The reasons for delaying or forgoing marriage are varied, and respondents attribute it to lack of financial preparedness and inability to find someone they want to spend the rest of their life with, according to Pew.
How to Reverse Plunging Marriage Rate
One way to remedy the marriage problem is to create more accountability on dating apps. There is a reason men outnumber women in the wild, wild west of dating apps—women are afraid of exploitation. Americans don’t hail a taxi or call an Uber with drivers that haven’t received a background check.
Why don’t we demand the same when we put an app in the driver's seat regarding our romantic relationships? There should be mandatory background checks on dating apps and, perhaps, if users assert they are unmarried or have no children, those should be fact-checked as well.
Accountability on dating apps is especially important during an age when one in five Americans don’t live near extended family—parents, grandparents, siblings, etc.—and might otherwise benefit from the protective effect of having family nearby. It’s also important to have safeguards on dating apps during an age in which millions of women have lost faith in the church and, consequently, are leaving the church, an avenue they might otherwise turn to meet a suitable match.
Instead, they're turning to predatory dating apps and learning the hard way it will likely take kissing a lot of frogs before finding their happily ever after online—if they find him at all.
Remove Hurdles to Marriage, Baby Carriage
Affluent mothers have higher fertility rates. More specifically, mothers who work outside the home are having more babies. As The Economist reported last year, “higher female [labor] participation rates are associated with more babies” in rich countries.
If women today want marriage and kids, they need to earn a handsome salary because many men can’t provide for a family anymore on their own. I hear the refrain often: “Single-income families are a thing of the past”—even from my father, the sole breadwinner during my formative years.
In a world where a young woman is expected to go on the Pill during her best childbearing years and in which abortion is heavily subsidized and even encouraged, lawmakers need to give women a real choice when it comes to childbearing and enfranchise the disenfranchised work of being a wife and mother. Lawmakers can do that by creating a federal paid-leave program that applies regardless of traditional job status and creating early childhood care accounts for mothers.
Most U.S. companies to this day don’t offer paid maternity leave. The fact an old employer of mine did not offer paid maternity leave was a sticking point with a former flame. “How are we going to make that work, Carolyn?” I recall him asking. He had a child from a previous relationship and little bandwidth in own salary, between his living expenses and monthly child support, to put money toward a future child with me. It’s no wonder he never proposed.
The world is very different from the one in which my parents and grandparents came of age, and I don’t think anyone anticipated how difficult it would be to make it down the aisle or out of the maternity ward.
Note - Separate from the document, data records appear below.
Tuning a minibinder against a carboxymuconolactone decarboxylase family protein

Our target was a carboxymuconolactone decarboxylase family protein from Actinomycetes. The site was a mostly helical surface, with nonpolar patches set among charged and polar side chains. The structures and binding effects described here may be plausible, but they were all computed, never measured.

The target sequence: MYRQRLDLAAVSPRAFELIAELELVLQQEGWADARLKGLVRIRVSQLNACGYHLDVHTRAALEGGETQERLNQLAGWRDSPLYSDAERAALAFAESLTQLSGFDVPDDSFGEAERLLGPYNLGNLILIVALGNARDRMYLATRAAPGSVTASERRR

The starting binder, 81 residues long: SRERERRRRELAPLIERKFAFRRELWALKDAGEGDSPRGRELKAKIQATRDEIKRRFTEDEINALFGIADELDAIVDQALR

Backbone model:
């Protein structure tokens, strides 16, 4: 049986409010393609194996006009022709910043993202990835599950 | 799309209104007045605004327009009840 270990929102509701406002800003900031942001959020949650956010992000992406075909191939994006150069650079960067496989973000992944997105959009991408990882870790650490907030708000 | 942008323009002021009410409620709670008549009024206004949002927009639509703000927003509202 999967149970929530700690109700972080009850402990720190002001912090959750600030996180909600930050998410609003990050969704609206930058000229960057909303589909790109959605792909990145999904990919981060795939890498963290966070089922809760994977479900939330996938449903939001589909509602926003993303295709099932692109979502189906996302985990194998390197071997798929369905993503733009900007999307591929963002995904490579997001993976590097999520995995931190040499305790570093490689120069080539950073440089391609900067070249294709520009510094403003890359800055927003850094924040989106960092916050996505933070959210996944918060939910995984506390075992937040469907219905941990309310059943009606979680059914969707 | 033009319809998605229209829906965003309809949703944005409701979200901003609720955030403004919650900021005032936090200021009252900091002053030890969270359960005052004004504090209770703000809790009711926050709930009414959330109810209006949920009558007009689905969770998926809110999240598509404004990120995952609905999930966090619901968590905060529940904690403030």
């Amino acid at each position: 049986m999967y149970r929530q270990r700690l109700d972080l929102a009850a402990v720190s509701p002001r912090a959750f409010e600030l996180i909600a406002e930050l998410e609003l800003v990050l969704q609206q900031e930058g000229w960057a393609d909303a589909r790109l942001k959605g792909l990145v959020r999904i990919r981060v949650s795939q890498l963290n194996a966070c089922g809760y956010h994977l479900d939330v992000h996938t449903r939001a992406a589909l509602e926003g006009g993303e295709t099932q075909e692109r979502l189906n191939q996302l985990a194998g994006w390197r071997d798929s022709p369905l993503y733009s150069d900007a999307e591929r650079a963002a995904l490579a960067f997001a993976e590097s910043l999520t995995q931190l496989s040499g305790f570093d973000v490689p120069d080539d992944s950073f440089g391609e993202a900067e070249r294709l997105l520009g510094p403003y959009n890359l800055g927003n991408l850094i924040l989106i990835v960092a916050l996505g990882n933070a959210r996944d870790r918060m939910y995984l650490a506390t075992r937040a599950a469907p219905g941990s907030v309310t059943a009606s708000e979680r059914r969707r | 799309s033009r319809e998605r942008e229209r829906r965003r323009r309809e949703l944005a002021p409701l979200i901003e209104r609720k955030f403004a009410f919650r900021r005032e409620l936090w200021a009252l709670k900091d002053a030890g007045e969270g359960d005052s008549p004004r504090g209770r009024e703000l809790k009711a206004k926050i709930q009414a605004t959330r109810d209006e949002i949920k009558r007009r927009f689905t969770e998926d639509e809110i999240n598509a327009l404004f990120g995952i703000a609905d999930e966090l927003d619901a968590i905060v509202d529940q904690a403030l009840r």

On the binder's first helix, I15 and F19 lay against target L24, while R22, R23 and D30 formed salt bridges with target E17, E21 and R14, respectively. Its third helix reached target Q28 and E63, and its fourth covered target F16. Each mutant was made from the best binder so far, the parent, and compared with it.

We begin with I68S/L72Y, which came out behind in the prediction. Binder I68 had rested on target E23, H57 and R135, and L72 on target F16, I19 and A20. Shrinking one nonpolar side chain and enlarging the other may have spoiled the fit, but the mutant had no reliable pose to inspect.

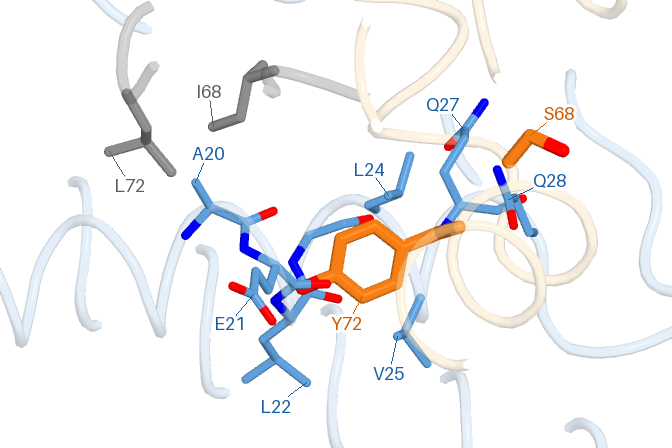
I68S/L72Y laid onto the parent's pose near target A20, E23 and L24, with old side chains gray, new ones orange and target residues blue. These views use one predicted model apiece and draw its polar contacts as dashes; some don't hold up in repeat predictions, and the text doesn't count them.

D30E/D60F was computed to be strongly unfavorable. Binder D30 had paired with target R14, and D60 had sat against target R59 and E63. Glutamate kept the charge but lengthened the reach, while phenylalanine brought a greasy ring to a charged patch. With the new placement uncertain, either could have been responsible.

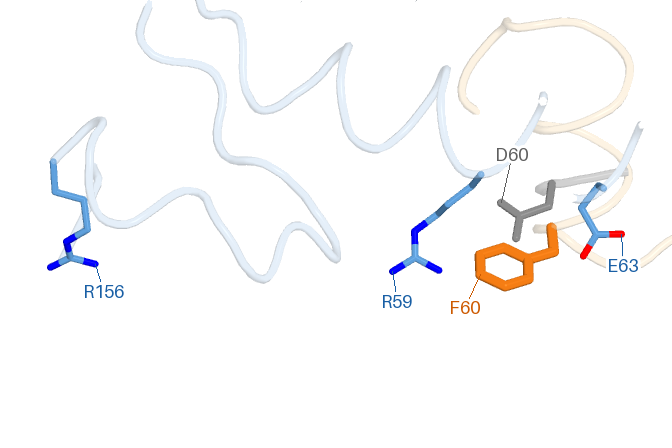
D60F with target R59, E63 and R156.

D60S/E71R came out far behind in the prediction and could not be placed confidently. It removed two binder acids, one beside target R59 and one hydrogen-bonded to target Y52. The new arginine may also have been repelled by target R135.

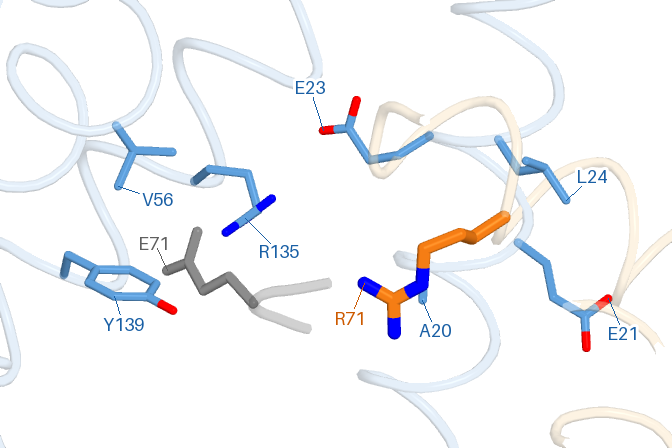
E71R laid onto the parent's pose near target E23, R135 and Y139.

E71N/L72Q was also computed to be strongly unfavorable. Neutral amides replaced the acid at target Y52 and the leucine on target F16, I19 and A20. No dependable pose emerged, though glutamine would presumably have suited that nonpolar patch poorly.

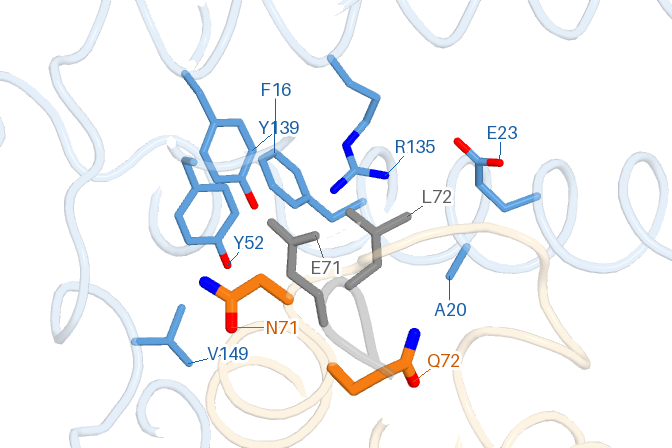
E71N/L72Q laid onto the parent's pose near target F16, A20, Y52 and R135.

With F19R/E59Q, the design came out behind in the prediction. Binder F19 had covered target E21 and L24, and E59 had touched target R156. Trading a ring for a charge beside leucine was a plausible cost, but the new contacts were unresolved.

Men who desire marriage need relief knowing their partner is covered in the early months after childbirth, especially given out-of-control inflation, housing costs, and a world in which so many men pay child support or alimony for an earlier relationship.
The bottom line? Marriage and family shouldn't be reserved for the #girlboss C-suite.
If policymakers fail to reevaluate marriage and family policy in a meaningful way, the marriage rate will continue to drop and more second-hand dresses hanging in closets nationwide will become moth-eaten relics.
Carolyn Bolton is the communications and marketing manager for a mission-driven giving-account provider. She lives in Alexandria, Virginia.